### DATA TO USE ###
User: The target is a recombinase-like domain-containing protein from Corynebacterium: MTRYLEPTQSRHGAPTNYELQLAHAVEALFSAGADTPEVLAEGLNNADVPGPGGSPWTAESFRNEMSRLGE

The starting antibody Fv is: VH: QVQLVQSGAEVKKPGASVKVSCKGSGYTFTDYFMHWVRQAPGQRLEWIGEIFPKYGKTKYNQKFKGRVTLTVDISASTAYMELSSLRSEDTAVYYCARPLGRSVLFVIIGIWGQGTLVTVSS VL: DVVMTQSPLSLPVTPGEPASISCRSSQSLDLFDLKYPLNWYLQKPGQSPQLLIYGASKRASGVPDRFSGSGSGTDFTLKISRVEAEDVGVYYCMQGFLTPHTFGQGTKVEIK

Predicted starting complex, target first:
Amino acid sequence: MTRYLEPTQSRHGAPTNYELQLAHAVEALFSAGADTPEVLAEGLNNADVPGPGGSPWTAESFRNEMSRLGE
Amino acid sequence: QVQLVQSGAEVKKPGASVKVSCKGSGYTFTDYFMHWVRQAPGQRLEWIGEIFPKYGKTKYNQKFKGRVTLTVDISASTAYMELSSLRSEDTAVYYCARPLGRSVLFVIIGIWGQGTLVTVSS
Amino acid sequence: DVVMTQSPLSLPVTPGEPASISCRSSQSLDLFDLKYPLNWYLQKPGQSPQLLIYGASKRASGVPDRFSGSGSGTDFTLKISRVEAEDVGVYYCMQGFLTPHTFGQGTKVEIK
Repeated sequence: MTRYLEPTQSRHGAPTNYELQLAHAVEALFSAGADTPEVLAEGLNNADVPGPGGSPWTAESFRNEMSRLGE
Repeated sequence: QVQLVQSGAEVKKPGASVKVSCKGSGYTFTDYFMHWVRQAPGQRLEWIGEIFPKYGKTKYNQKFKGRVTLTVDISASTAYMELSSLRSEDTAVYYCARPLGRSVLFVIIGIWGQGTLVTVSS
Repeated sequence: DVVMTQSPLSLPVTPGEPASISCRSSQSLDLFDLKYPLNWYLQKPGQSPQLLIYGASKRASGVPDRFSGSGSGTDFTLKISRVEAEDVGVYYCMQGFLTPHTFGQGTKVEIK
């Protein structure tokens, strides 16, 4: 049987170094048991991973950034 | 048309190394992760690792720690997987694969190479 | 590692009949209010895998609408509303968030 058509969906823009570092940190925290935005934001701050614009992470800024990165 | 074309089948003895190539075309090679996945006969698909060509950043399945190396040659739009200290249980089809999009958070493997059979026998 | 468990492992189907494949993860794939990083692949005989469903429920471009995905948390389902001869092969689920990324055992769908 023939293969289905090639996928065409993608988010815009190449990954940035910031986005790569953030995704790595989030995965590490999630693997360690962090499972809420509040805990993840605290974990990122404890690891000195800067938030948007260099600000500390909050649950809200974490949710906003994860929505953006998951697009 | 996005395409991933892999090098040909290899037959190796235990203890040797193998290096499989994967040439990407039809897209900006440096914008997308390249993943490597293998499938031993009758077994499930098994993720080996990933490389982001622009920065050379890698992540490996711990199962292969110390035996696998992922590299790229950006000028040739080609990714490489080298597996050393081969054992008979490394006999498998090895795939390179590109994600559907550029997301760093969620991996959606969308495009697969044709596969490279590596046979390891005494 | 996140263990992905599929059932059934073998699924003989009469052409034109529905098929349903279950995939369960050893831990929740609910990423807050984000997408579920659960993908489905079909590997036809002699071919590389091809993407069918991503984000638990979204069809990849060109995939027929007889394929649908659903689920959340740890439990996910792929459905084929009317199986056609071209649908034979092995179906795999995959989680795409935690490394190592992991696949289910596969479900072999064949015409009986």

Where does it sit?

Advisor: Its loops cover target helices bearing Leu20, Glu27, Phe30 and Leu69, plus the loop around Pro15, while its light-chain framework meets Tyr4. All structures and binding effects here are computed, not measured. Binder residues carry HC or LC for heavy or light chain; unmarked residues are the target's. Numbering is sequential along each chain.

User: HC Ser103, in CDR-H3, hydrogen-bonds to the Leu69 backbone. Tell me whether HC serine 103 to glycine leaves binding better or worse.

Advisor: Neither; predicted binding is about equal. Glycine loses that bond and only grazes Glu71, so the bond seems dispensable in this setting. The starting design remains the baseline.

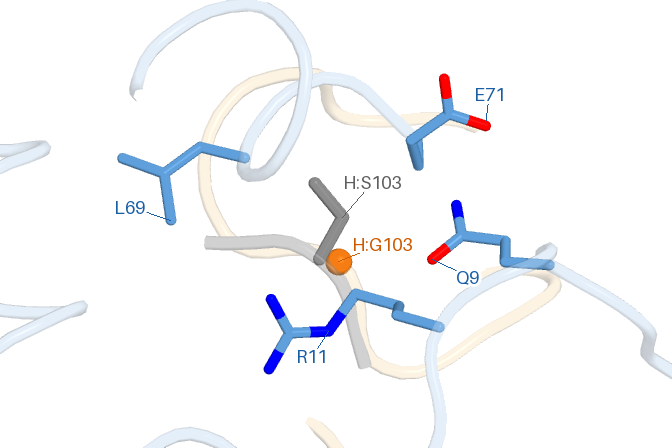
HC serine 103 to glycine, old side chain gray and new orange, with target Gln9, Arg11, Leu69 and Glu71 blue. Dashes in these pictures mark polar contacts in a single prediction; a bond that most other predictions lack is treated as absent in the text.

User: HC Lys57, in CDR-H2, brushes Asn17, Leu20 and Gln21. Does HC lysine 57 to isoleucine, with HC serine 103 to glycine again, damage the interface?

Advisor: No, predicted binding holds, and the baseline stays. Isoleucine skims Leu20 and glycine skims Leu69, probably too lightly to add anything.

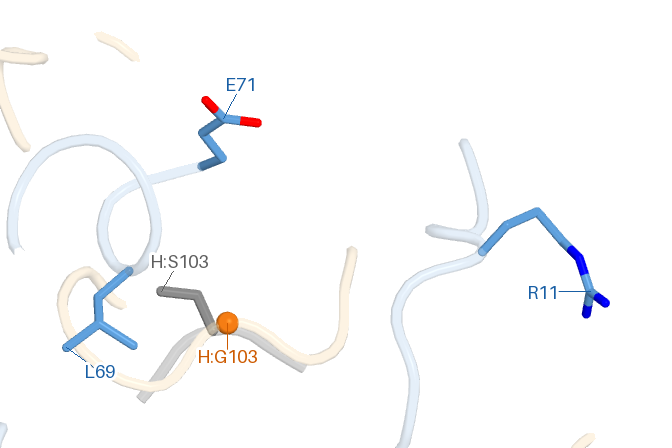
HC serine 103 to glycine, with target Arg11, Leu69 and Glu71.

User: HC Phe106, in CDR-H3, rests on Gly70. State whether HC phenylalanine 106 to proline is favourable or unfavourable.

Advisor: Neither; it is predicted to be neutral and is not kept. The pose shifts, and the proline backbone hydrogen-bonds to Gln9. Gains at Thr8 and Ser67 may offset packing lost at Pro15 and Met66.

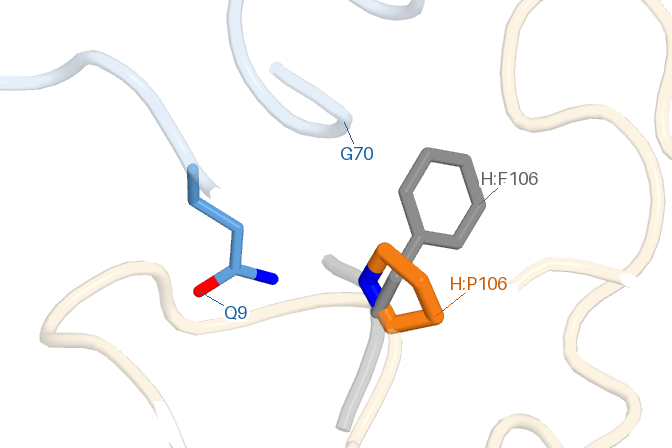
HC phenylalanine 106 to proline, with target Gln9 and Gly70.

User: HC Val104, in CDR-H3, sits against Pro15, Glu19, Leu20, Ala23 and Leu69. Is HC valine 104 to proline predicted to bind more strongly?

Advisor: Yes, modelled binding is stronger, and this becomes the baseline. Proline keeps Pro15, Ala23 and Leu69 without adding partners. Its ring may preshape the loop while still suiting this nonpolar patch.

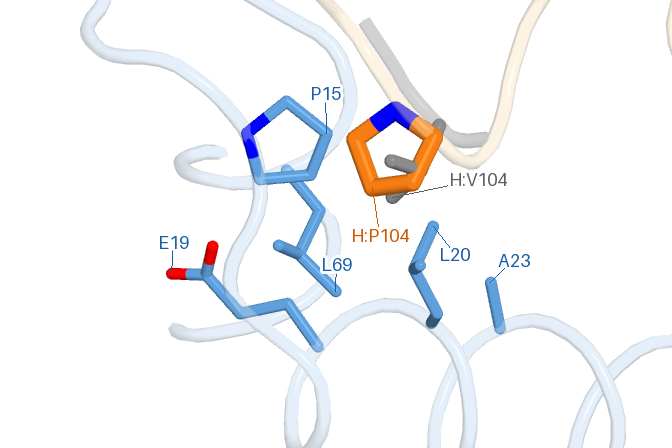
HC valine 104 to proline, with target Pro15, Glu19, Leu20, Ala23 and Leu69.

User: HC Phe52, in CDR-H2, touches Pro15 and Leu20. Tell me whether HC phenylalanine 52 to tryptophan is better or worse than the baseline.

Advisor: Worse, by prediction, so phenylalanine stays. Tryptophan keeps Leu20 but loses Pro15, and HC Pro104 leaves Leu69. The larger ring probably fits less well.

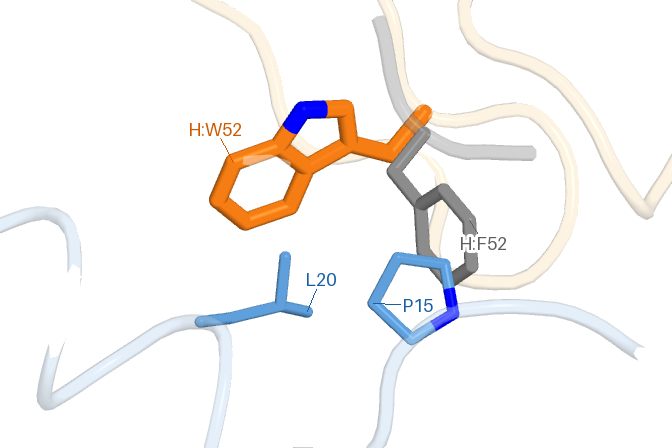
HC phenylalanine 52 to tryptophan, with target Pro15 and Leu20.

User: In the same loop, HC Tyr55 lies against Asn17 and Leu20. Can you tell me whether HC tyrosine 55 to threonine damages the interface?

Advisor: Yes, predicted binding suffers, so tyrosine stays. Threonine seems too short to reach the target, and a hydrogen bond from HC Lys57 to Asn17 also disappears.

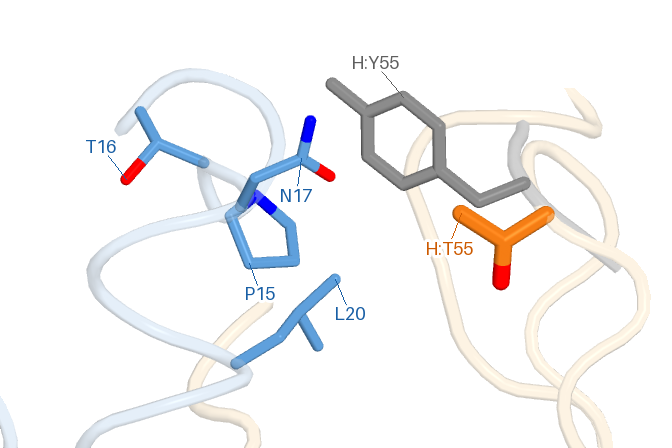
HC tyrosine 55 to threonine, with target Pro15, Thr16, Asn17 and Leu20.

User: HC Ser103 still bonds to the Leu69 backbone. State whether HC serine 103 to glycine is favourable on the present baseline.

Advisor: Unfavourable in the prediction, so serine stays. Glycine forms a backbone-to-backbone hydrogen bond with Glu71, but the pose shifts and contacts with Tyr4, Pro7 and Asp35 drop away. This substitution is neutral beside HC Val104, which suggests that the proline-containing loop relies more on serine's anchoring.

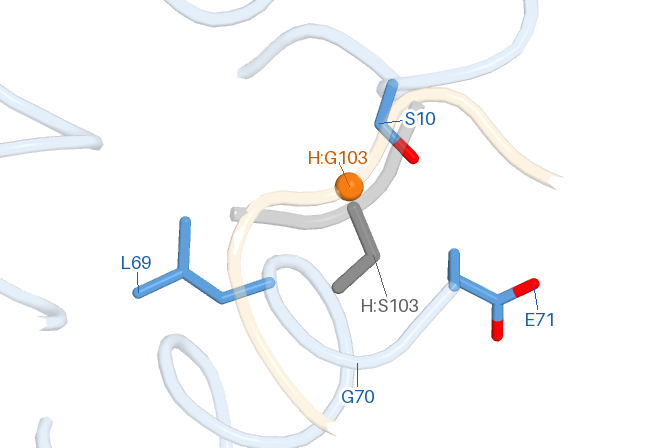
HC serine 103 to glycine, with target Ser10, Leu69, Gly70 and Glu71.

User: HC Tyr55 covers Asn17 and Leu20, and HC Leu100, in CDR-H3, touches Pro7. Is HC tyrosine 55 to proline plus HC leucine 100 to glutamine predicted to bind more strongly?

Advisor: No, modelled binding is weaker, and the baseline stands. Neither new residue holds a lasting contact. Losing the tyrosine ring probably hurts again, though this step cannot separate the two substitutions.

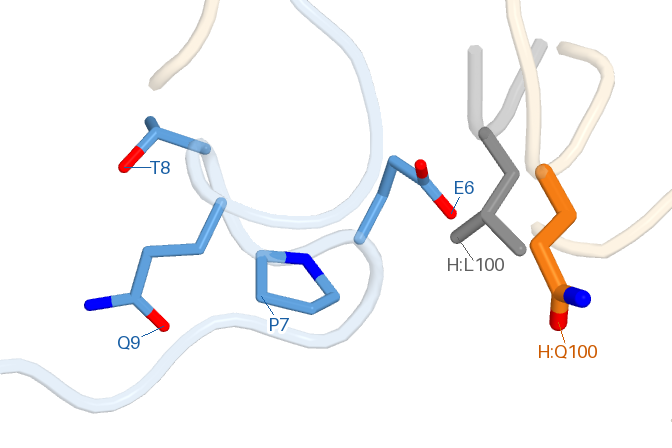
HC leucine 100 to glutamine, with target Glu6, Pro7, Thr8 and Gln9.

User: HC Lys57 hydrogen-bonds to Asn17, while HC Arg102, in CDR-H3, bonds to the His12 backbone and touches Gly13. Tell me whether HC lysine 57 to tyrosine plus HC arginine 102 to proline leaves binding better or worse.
###
Each record should be quoted exactly, with the images omitted.

User: The target is a recombinase-like domain-containing protein from Corynebacterium: MTRYLEPTQSRHGAPTNYELQLAHAVEALFSAGADTPEVLAEGLNNADVPGPGGSPWTAESFRNEMSRLGE

The starting antibody Fv is: VH: QVQLVQSGAEVKKPGASVKVSCKGSGYTFTDYFMHWVRQAPGQRLEWIGEIFPKYGKTKYNQKFKGRVTLTVDISASTAYMELSSLRSEDTAVYYCARPLGRSVLFVIIGIWGQGTLVTVSS VL: DVVMTQSPLSLPVTPGEPASISCRSSQSLDLFDLKYPLNWYLQKPGQSPQLLIYGASKRASGVPDRFSGSGSGTDFTLKISRVEAEDVGVYYCMQGFLTPHTFGQGTKVEIK

Predicted starting complex, target first:
Amino acid sequence: MTRYLEPTQSRHGAPTNYELQLAHAVEALFSAGADTPEVLAEGLNNADVPGPGGSPWTAESFRNEMSRLGE
Amino acid sequence: QVQLVQSGAEVKKPGASVKVSCKGSGYTFTDYFMHWVRQAPGQRLEWIGEIFPKYGKTKYNQKFKGRVTLTVDISASTAYMELSSLRSEDTAVYYCARPLGRSVLFVIIGIWGQGTLVTVSS
Amino acid sequence: DVVMTQSPLSLPVTPGEPASISCRSSQSLDLFDLKYPLNWYLQKPGQSPQLLIYGASKRASGVPDRFSGSGSGTDFTLKISRVEAEDVGVYYCMQGFLTPHTFGQGTKVEIK
Repeated sequence: MTRYLEPTQSRHGAPTNYELQLAHAVEALFSAGADTPEVLAEGLNNADVPGPGGSPWTAESFRNEMSRLGE
Repeated sequence: QVQLVQSGAEVKKPGASVKVSCKGSGYTFTDYFMHWVRQAPGQRLEWIGEIFPKYGKTKYNQKFKGRVTLTVDISASTAYMELSSLRSEDTAVYYCARPLGRSVLFVIIGIWGQGTLVTVSS
Repeated sequence: DVVMTQSPLSLPVTPGEPASISCRSSQSLDLFDLKYPLNWYLQKPGQSPQLLIYGASKRASGVPDRFSGSGSGTDFTLKISRVEAEDVGVYYCMQGFLTPHTFGQGTKVEIK
């Protein structure tokens, strides 16, 4: 049987170094048991991973950034 | 048309190394992760690792720690997987694969190479 | 590692009949209010895998609408509303968030 058509969906823009570092940190925290935005934001701050614009992470800024990165 | 074309089948003895190539075309090679996945006969698909060509950043399945190396040659739009200290249980089809999009958070493997059979026998 | 468990492992189907494949993860794939990083692949005989469903429920471009995905948390389902001869092969689920990324055992769908 023939293969289905090639996928065409993608988010815009190449990954940035910031986005790569953030995704790595989030995965590490999630693997360690962090499972809420509040805990993840605290974990990122404890690891000195800067938030948007260099600000500390909050649950809200974490949710906003994860929505953006998951697009 | 996005395409991933892999090098040909290899037959190796235990203890040797193998290096499989994967040439990407039809897209900006440096914008997308390249993943490597293998499938031993009758077994499930098994993720080996990933490389982001622009920065050379890698992540490996711990199962292969110390035996696998992922590299790229950006000028040739080609990714490489080298597996050393081969054992008979490394006999498998090895795939390179590109994600559907550029997301760093969620991996959606969308495009697969044709596969490279590596046979390891005494 | 996140263990992905599929059932059934073998699924003989009469052409034109529905098929349903279950995939369960050893831990929740609910990423807050984000997408579920659960993908489905079909590997036809002699071919590389091809993407069918991503984000638990979204069809990849060109995939027929007889394929649908659903689920959340740890439990996910792929459905084929009317199986056609071209649908034979092995179906795999995959989680795409935690490394190592992991696949289910596969479900072999064949015409009986």

Where does it sit?

Advisor: Its loops cover target helices bearing Leu20, Glu27, Phe30 and Leu69, plus the loop around Pro15, while its light-chain framework meets Tyr4. All structures and binding effects here are computed, not measured. Binder residues carry HC or LC for heavy or light chain; unmarked residues are the target's. Numbering is sequential along each chain.

User: HC Ser103, in CDR-H3, hydrogen-bonds to the Leu69 backbone. Tell me whether HC serine 103 to glycine leaves binding better or worse.

Advisor: Neither; predicted binding is about equal. Glycine loses that bond and only grazes Glu71, so the bond seems dispensable in this setting. The starting design remains the baseline.

HC serine 103 to glycine, old side chain gray and new orange, with target Gln9, Arg11, Leu69 and Glu71 blue. Dashes in these pictures mark polar contacts in a single prediction; a bond that most other predictions lack is treated as absent in the text.

User: HC Lys57, in CDR-H2, brushes Asn17, Leu20 and Gln21. Does HC lysine 57 to isoleucine, with HC serine 103 to glycine again, damage the interface?

Advisor: No, predicted binding holds, and the baseline stays. Isoleucine skims Leu20 and glycine skims Leu69, probably too lightly to add anything.

HC serine 103 to glycine, with target Arg11, Leu69 and Glu71.

User: HC Phe106, in CDR-H3, rests on Gly70. State whether HC phenylalanine 106 to proline is favourable or unfavourable.

Advisor: Neither; it is predicted to be neutral and is not kept. The pose shifts, and the proline backbone hydrogen-bonds to Gln9. Gains at Thr8 and Ser67 may offset packing lost at Pro15 and Met66.

HC phenylalanine 106 to proline, with target Gln9 and Gly70.

User: HC Val104, in CDR-H3, sits against Pro15, Glu19, Leu20, Ala23 and Leu69. Is HC valine 104 to proline predicted to bind more strongly?

Advisor: Yes, modelled binding is stronger, and this becomes the baseline. Proline keeps Pro15, Ala23 and Leu69 without adding partners. Its ring may preshape the loop while still suiting this nonpolar patch.

HC valine 104 to proline, with target Pro15, Glu19, Leu20, Ala23 and Leu69.

User: HC Phe52, in CDR-H2, touches Pro15 and Leu20. Tell me whether HC phenylalanine 52 to tryptophan is better or worse than the baseline.

Advisor: Worse, by prediction, so phenylalanine stays. Tryptophan keeps Leu20 but loses Pro15, and HC Pro104 leaves Leu69. The larger ring probably fits less well.

HC phenylalanine 52 to tryptophan, with target Pro15 and Leu20.

User: In the same loop, HC Tyr55 lies against Asn17 and Leu20. Can you tell me whether HC tyrosine 55 to threonine damages the interface?

Advisor: Yes, predicted binding suffers, so tyrosine stays. Threonine seems too short to reach the target, and a hydrogen bond from HC Lys57 to Asn17 also disappears.

HC tyrosine 55 to threonine, with target Pro15, Thr16, Asn17 and Leu20.

User: HC Ser103 still bonds to the Leu69 backbone. State whether HC serine 103 to glycine is favourable on the present baseline.

Advisor: Unfavourable in the prediction, so serine stays. Glycine forms a backbone-to-backbone hydrogen bond with Glu71, but the pose shifts and contacts with Tyr4, Pro7 and Asp35 drop away. This substitution is neutral beside HC Val104, which suggests that the proline-containing loop relies more on serine's anchoring.

HC serine 103 to glycine, with target Ser10, Leu69, Gly70 and Glu71.

User: HC Tyr55 covers Asn17 and Leu20, and HC Leu100, in CDR-H3, touches Pro7. Is HC tyrosine 55 to proline plus HC leucine 100 to glutamine predicted to bind more strongly?

Advisor: No, modelled binding is weaker, and the baseline stands. Neither new residue holds a lasting contact. Losing the tyrosine ring probably hurts again, though this step cannot separate the two substitutions.

HC leucine 100 to glutamine, with target Glu6, Pro7, Thr8 and Gln9.

User: HC Lys57 hydrogen-bonds to Asn17, while HC Arg102, in CDR-H3, bonds to the His12 backbone and touches Gly13. Tell me whether HC lysine 57 to tyrosine plus HC arginine 102 to proline leaves binding better or worse.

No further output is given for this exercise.